Exercise requirements: Go through the data and report each line that holds the string "earlier".

++++++++

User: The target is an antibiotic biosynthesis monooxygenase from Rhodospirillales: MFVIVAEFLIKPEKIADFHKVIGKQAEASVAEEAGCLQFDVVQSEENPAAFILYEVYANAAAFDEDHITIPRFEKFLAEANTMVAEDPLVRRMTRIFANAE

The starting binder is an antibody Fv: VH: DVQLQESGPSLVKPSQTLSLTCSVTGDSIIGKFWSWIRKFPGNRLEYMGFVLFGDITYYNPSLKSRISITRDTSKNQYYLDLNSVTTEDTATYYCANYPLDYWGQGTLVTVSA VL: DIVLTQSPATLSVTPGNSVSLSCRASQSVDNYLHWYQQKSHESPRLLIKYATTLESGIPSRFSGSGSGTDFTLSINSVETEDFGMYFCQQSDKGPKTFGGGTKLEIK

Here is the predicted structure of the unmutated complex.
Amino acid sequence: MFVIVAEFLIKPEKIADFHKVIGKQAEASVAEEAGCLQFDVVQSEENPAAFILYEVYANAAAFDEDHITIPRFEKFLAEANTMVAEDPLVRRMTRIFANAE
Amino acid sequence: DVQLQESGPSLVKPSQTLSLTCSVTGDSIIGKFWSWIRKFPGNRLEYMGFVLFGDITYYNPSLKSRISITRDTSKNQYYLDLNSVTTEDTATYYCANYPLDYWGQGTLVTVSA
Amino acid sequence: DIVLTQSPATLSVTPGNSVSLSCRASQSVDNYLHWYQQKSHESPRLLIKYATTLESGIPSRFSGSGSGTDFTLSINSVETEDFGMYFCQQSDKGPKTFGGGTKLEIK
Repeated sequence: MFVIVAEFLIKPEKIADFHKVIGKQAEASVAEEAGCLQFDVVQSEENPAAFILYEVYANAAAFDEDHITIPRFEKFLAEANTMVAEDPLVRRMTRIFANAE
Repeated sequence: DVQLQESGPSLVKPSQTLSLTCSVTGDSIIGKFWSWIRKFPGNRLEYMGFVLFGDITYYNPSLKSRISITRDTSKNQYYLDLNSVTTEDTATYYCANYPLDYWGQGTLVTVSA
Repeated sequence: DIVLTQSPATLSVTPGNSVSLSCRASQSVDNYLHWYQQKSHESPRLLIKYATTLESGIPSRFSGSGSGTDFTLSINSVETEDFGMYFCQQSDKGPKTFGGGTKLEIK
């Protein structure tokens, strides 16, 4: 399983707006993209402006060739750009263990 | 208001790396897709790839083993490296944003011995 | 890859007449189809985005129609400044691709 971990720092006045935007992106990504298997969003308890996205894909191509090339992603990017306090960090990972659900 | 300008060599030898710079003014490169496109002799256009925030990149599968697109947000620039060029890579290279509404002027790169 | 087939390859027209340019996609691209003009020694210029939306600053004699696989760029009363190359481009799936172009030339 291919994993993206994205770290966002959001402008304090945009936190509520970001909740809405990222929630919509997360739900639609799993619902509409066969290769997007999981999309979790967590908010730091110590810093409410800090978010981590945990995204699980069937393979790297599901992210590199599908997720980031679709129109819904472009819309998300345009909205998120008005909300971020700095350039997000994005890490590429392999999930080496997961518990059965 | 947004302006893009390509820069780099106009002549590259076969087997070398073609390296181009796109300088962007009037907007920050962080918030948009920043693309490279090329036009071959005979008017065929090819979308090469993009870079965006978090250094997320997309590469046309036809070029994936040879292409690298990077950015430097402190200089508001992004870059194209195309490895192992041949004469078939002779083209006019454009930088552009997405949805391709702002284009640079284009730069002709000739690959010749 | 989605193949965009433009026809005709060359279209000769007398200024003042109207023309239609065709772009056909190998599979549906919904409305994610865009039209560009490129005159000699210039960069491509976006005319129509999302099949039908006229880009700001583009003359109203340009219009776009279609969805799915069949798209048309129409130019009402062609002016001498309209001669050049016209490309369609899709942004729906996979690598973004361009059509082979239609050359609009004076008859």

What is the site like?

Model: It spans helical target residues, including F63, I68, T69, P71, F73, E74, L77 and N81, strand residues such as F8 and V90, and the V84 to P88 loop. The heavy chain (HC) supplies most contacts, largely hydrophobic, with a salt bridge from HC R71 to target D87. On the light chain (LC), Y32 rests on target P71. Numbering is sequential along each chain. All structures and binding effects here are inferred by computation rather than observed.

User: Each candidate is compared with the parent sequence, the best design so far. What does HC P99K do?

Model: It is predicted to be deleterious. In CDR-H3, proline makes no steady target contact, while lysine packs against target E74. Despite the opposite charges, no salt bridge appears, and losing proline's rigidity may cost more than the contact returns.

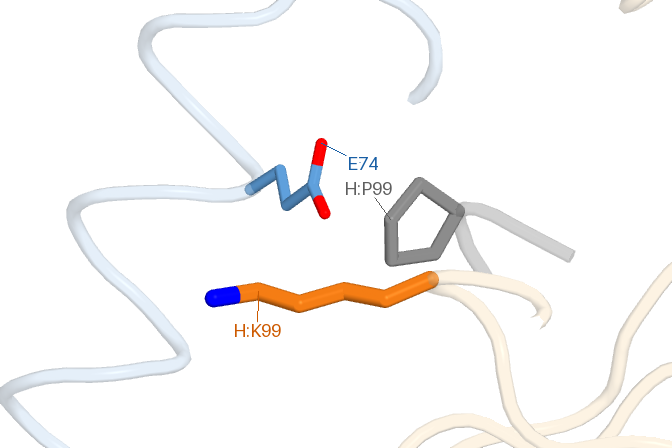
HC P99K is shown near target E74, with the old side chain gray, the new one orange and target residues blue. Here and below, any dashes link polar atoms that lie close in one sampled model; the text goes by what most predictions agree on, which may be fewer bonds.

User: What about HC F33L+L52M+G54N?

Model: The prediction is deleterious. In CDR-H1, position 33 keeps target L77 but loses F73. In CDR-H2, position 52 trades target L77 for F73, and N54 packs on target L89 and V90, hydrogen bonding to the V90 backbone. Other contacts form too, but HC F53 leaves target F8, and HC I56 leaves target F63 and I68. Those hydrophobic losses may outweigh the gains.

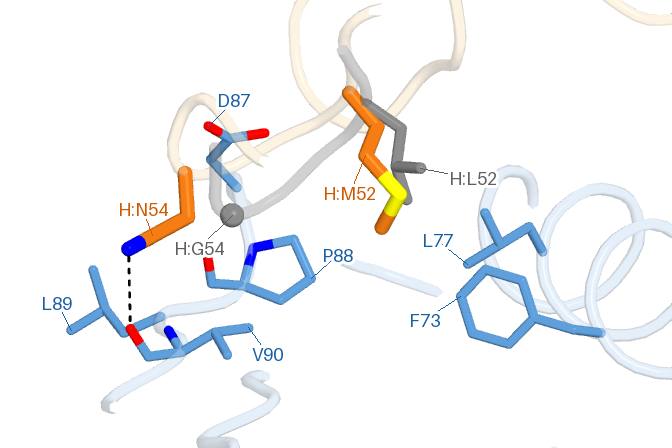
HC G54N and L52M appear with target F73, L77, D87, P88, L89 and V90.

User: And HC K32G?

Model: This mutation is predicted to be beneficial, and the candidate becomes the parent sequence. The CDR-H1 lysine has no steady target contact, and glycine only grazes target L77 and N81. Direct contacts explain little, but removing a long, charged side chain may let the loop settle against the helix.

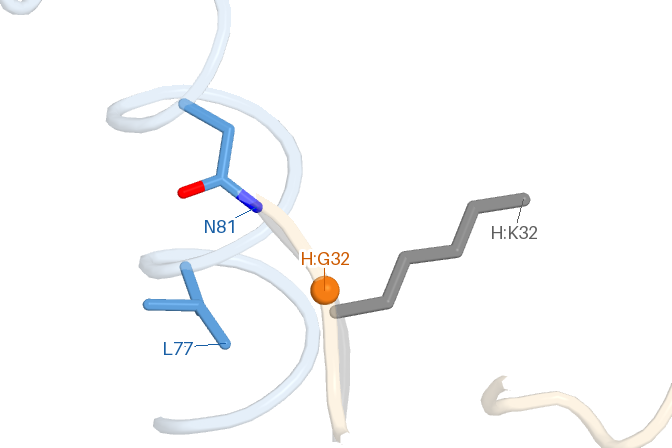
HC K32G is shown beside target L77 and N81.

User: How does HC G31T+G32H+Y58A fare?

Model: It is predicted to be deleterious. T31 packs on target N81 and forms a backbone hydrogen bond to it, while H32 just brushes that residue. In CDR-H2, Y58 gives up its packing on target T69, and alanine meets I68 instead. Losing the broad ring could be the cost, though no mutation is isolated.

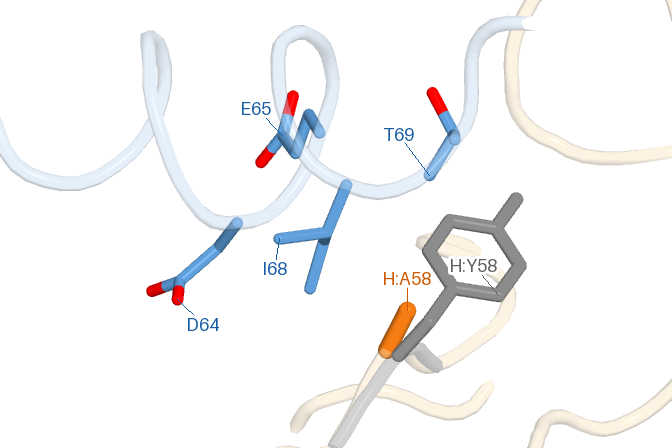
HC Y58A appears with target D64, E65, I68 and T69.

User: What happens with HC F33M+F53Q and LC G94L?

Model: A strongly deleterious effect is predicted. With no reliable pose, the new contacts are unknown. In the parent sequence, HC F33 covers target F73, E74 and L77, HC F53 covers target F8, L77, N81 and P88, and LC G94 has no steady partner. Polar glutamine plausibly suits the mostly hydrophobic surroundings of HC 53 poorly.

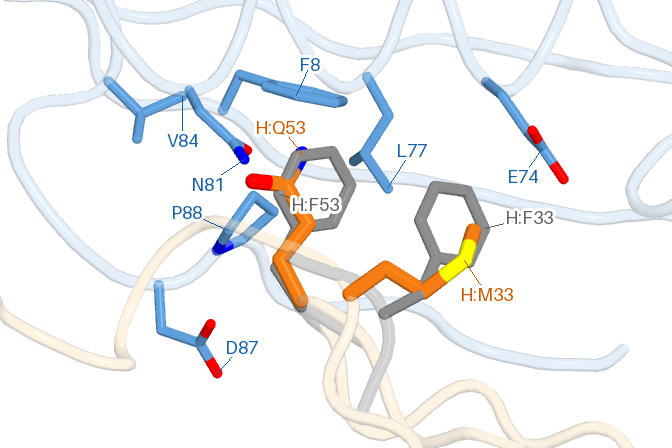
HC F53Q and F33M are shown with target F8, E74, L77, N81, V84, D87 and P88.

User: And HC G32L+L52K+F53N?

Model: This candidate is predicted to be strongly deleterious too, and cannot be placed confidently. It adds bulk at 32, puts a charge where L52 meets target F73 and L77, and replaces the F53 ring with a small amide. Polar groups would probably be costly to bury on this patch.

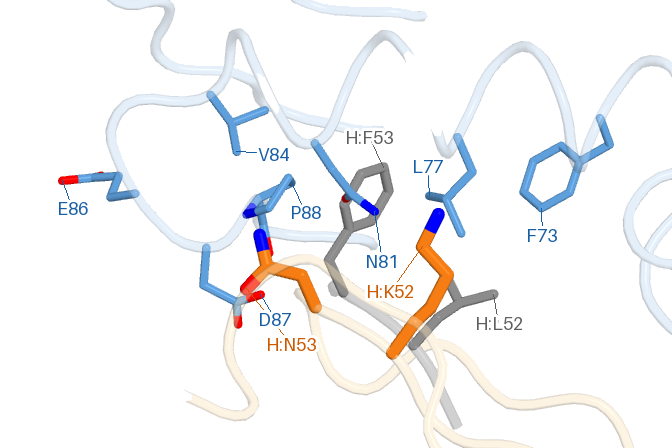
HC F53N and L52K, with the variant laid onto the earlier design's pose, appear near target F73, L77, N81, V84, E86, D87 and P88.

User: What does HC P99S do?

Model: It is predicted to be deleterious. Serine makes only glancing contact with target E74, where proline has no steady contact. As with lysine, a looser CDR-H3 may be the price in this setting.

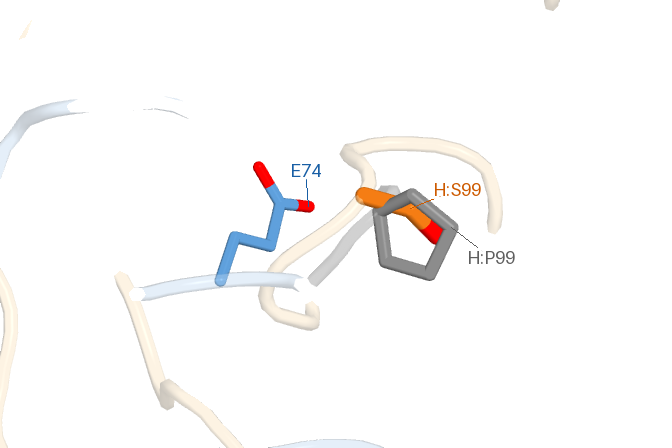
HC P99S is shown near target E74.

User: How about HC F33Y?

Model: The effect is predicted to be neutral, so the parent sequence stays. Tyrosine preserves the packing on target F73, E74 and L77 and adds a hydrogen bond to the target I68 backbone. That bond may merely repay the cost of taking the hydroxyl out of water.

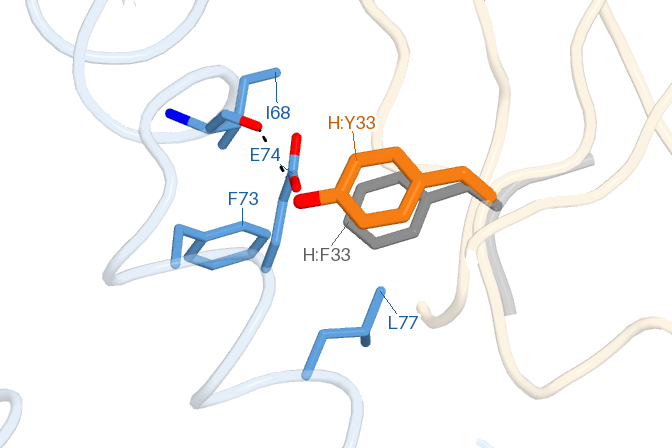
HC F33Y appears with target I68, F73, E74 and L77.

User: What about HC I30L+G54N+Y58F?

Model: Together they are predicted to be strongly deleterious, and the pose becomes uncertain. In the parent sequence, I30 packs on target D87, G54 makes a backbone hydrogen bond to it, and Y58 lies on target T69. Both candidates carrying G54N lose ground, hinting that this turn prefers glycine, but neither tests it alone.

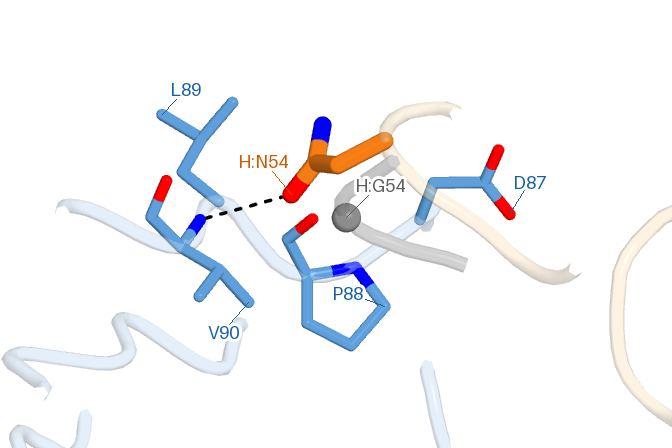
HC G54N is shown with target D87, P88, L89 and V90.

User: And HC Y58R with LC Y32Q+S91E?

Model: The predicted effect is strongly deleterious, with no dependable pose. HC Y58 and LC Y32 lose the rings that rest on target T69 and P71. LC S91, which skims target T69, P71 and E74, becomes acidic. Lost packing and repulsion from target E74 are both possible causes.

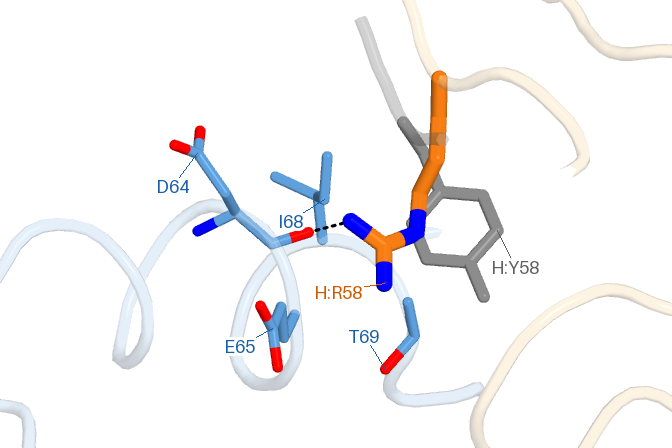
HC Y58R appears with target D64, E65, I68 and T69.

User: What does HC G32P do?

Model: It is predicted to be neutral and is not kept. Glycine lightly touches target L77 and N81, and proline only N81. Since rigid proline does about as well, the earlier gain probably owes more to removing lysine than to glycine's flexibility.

++++++++

Solution to this exercise:
HC F53N and L52K, with the variant laid onto the earlier design's pose, appear near target F73, L77, N81, V84, E86, D87 and P88.
Model: It is predicted to be neutral and is not kept. Glycine lightly touches target L77 and N81, and proline only N81. Since rigid proline does about as well, the earlier gain probably owes more to removing lysine than to glycine's flexibility.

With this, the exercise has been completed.